§ What is being asked
Repeat exactly the lines below that lie between the line with "Editing an antibody" and the line with "Folding the sequences", counting both of those lines as part of the answer.

§ Working data
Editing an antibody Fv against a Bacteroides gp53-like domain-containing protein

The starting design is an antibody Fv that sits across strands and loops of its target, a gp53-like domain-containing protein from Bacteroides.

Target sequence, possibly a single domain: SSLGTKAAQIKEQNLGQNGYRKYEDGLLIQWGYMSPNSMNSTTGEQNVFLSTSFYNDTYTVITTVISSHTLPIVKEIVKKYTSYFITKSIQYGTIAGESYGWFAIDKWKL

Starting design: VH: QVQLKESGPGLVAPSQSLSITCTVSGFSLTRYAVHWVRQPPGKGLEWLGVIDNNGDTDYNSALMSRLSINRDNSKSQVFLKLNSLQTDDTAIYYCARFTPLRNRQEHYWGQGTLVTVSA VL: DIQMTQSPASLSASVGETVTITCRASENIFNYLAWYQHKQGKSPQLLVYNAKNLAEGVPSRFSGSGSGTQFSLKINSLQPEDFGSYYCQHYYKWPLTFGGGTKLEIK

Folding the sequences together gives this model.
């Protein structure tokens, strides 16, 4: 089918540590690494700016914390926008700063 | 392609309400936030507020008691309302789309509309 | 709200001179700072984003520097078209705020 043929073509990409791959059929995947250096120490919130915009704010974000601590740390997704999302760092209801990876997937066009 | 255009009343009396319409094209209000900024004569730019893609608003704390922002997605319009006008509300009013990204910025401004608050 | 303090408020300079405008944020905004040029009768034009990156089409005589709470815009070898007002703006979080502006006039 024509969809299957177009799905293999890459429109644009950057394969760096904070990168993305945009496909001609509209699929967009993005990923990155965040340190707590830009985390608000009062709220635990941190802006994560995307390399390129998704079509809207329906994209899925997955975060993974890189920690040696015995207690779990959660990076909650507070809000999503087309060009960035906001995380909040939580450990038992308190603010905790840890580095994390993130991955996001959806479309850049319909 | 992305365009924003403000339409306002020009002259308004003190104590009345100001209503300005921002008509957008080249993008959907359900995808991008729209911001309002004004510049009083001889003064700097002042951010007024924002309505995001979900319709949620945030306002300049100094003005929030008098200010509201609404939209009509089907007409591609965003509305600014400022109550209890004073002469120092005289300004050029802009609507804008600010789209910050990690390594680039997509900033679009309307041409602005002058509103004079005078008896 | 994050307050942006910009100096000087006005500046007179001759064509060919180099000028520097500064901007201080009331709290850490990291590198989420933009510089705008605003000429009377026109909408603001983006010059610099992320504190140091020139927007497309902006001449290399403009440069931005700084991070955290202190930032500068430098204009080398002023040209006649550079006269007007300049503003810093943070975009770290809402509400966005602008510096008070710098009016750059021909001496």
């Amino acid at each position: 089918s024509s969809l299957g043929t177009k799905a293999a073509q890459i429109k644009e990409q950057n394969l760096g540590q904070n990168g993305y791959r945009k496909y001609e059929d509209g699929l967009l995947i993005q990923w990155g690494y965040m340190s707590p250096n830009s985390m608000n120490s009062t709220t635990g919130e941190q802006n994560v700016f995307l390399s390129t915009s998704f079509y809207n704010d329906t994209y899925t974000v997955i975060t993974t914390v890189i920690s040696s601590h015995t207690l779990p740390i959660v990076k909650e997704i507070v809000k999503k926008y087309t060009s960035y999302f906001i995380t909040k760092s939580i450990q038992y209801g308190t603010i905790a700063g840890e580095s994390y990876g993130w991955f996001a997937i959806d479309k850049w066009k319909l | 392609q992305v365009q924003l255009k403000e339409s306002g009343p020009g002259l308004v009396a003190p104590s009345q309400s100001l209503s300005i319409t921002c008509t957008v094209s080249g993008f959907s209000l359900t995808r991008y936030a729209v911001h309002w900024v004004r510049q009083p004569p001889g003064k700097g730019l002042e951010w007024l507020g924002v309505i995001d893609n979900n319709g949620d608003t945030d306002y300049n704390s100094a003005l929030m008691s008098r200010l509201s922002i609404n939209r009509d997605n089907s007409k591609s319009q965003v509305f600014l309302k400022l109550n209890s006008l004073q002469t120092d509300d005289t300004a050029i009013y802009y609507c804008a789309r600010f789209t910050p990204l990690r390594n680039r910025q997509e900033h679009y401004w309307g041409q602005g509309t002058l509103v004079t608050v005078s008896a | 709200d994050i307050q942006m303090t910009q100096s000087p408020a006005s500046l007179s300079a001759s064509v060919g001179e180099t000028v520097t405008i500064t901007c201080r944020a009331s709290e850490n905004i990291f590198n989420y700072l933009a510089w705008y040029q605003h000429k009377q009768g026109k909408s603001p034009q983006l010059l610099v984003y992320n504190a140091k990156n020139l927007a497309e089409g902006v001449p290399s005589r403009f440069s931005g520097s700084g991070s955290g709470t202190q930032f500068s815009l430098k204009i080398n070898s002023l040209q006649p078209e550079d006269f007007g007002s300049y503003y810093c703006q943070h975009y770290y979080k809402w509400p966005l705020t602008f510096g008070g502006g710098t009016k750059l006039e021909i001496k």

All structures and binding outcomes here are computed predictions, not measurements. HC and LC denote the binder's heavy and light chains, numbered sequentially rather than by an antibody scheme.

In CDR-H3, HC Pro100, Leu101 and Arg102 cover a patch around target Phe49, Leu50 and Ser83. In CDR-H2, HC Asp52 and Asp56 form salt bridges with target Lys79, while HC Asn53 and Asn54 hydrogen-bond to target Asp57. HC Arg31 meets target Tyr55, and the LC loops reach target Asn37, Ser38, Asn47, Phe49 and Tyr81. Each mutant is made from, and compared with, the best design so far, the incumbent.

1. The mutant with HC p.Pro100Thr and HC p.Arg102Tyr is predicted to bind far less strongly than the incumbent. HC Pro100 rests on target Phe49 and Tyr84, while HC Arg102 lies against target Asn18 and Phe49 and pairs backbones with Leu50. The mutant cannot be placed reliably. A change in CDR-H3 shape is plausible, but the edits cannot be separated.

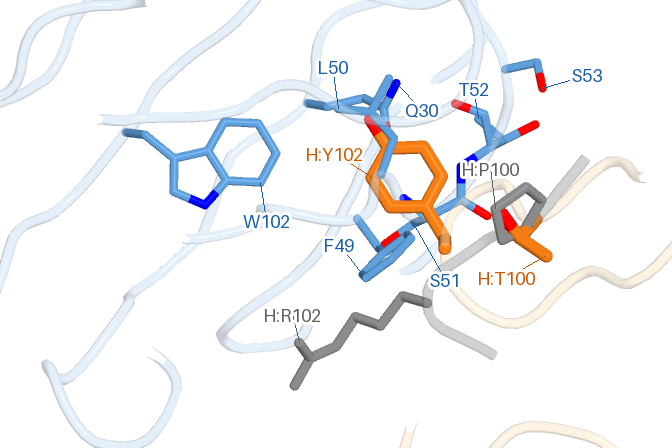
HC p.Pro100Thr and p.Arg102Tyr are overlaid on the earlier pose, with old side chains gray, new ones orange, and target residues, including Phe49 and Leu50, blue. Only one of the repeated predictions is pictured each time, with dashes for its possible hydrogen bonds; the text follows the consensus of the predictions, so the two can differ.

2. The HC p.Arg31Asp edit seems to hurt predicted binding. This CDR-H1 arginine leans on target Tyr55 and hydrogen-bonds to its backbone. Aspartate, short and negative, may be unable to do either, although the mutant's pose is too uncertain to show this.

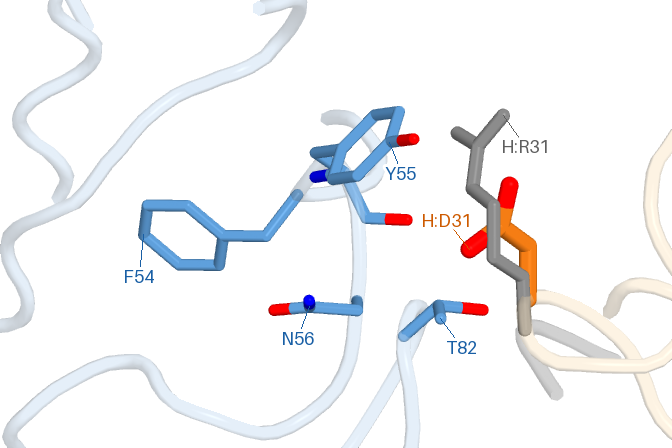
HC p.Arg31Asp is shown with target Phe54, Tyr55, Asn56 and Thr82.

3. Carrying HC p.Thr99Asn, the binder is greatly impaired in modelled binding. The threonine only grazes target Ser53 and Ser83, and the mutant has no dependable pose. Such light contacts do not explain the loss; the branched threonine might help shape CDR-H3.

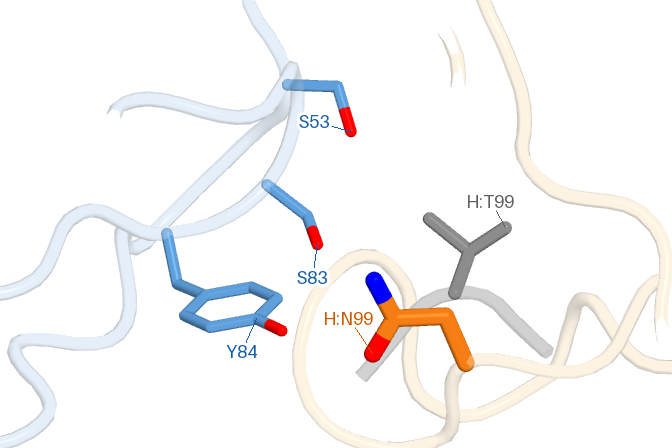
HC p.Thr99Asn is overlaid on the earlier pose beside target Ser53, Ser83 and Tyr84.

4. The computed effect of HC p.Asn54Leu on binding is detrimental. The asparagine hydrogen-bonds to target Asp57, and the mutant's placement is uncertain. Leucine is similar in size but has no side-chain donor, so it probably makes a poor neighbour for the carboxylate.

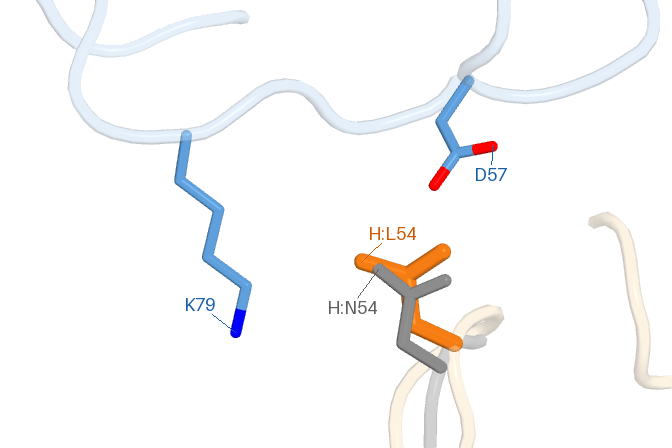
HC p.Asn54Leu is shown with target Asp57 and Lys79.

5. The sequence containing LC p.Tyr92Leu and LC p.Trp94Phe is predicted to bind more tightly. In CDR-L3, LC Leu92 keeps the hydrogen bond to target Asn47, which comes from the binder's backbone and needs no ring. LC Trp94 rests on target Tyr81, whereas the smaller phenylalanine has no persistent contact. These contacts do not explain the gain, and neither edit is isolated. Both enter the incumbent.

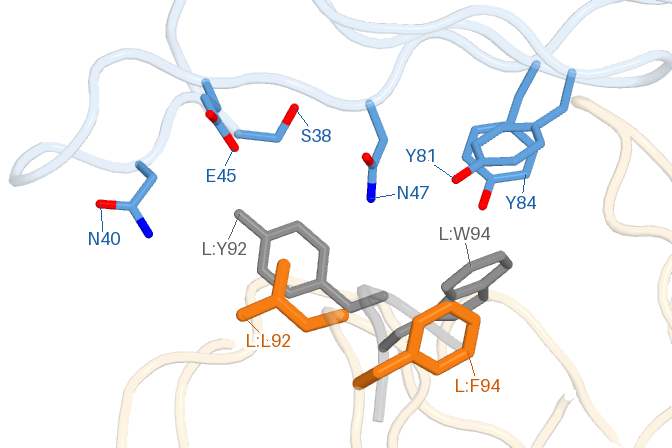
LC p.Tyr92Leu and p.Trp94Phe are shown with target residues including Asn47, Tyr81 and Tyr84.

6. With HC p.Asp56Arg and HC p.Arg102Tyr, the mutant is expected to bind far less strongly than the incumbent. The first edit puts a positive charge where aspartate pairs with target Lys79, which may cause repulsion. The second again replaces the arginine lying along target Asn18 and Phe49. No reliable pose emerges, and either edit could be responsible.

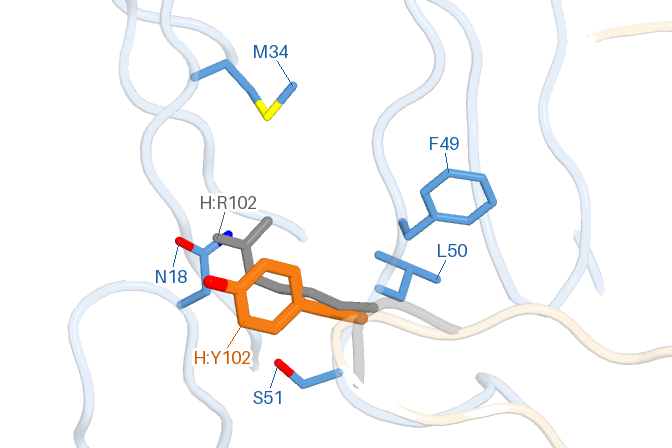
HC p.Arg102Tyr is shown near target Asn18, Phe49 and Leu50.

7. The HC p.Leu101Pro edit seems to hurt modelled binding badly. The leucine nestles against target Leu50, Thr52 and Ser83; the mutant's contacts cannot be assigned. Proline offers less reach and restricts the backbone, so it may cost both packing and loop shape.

---

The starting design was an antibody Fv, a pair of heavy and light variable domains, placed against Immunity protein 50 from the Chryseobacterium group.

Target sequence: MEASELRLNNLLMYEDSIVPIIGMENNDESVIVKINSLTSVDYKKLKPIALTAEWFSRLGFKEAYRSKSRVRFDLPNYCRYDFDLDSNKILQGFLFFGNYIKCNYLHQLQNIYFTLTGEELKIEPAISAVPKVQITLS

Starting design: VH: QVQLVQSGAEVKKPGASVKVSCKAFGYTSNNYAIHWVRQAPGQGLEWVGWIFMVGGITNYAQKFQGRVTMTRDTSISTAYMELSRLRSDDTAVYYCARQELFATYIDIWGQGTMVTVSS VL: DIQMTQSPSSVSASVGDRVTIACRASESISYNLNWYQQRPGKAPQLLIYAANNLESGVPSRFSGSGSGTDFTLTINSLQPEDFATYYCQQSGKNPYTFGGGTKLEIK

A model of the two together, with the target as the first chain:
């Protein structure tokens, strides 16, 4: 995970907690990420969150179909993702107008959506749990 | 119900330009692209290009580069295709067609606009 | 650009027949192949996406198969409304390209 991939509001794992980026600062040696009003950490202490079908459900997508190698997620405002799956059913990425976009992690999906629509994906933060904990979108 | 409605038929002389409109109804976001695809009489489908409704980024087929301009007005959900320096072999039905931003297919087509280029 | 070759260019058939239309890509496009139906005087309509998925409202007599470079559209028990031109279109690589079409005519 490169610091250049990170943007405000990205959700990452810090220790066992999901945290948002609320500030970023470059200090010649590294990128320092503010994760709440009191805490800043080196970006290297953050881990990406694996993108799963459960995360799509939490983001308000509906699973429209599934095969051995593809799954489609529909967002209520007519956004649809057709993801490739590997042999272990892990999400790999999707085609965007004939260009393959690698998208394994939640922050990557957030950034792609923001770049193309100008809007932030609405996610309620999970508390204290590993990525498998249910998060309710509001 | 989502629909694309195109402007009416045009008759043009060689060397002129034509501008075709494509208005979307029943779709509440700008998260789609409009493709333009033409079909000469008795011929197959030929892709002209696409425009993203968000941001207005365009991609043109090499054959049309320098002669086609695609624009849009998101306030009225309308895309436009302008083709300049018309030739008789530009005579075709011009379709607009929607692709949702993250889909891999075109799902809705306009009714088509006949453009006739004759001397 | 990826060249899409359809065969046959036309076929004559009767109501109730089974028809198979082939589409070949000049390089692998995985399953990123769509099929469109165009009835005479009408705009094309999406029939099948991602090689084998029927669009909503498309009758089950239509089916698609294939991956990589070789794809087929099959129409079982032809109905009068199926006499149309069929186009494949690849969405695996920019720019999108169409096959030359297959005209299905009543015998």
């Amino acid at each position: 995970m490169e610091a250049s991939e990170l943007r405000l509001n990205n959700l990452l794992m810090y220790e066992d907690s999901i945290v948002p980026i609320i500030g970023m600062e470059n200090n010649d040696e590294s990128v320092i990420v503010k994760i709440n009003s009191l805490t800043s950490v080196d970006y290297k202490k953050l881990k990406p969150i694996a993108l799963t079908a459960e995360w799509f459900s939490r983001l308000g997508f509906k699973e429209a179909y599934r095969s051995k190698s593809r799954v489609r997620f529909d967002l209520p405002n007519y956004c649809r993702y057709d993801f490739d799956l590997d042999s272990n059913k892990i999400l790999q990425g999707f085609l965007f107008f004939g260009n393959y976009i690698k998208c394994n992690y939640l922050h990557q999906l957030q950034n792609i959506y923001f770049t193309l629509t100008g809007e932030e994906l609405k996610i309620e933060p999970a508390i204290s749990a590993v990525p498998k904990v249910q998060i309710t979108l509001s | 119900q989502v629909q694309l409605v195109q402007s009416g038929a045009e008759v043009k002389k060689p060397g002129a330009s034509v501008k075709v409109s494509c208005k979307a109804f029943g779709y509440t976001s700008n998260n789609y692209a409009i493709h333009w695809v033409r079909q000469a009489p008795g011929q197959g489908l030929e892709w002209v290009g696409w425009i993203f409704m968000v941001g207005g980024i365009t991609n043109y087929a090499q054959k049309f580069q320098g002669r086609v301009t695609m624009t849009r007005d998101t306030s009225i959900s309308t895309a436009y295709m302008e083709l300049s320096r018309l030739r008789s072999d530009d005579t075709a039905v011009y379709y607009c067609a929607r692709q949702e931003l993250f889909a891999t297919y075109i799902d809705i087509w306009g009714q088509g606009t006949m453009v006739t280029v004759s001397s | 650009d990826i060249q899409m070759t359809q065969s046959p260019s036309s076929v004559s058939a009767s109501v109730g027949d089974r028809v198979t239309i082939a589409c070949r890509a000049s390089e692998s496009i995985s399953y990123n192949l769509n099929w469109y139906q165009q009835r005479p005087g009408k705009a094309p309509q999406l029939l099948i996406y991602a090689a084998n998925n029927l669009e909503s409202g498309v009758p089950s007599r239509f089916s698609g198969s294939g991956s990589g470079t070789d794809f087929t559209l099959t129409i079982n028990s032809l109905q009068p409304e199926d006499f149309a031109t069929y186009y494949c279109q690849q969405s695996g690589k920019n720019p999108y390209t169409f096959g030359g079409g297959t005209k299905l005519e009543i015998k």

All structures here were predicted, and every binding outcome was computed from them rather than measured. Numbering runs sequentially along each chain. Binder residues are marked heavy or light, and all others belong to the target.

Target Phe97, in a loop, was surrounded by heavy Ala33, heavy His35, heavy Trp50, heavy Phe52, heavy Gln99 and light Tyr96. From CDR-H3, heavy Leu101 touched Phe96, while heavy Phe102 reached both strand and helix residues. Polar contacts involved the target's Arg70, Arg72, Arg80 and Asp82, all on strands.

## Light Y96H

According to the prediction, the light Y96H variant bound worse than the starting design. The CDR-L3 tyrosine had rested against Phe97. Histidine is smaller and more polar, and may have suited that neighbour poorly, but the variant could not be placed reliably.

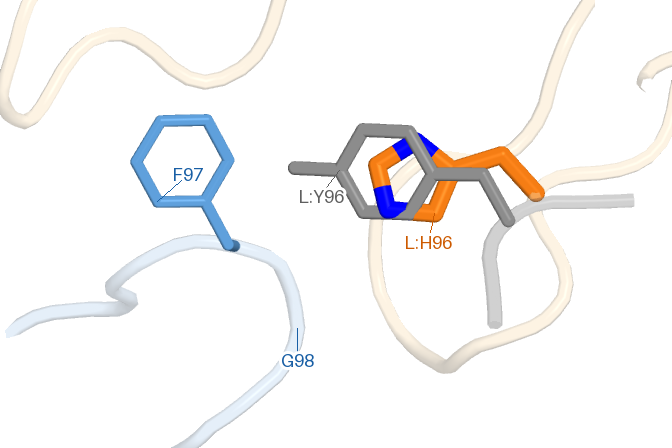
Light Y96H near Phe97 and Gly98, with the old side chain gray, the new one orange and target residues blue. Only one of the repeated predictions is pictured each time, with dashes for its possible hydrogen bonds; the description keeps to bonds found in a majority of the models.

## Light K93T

§ Written response
Editing an antibody Fv against a Bacteroides gp53-like domain-containing protein

The starting design is an antibody Fv that sits across strands and loops of its target, a gp53-like domain-containing protein from Bacteroides.

Target sequence, possibly a single domain: SSLGTKAAQIKEQNLGQNGYRKYEDGLLIQWGYMSPNSMNSTTGEQNVFLSTSFYNDTYTVITTVISSHTLPIVKEIVKKYTSYFITKSIQYGTIAGESYGWFAIDKWKL

Starting design: VH: QVQLKESGPGLVAPSQSLSITCTVSGFSLTRYAVHWVRQPPGKGLEWLGVIDNNGDTDYNSALMSRLSINRDNSKSQVFLKLNSLQTDDTAIYYCARFTPLRNRQEHYWGQGTLVTVSA VL: DIQMTQSPASLSASVGETVTITCRASENIFNYLAWYQHKQGKSPQLLVYNAKNLAEGVPSRFSGSGSGTQFSLKINSLQPEDFGSYYCQHYYKWPLTFGGGTKLEIK

Folding the sequences together gives this model.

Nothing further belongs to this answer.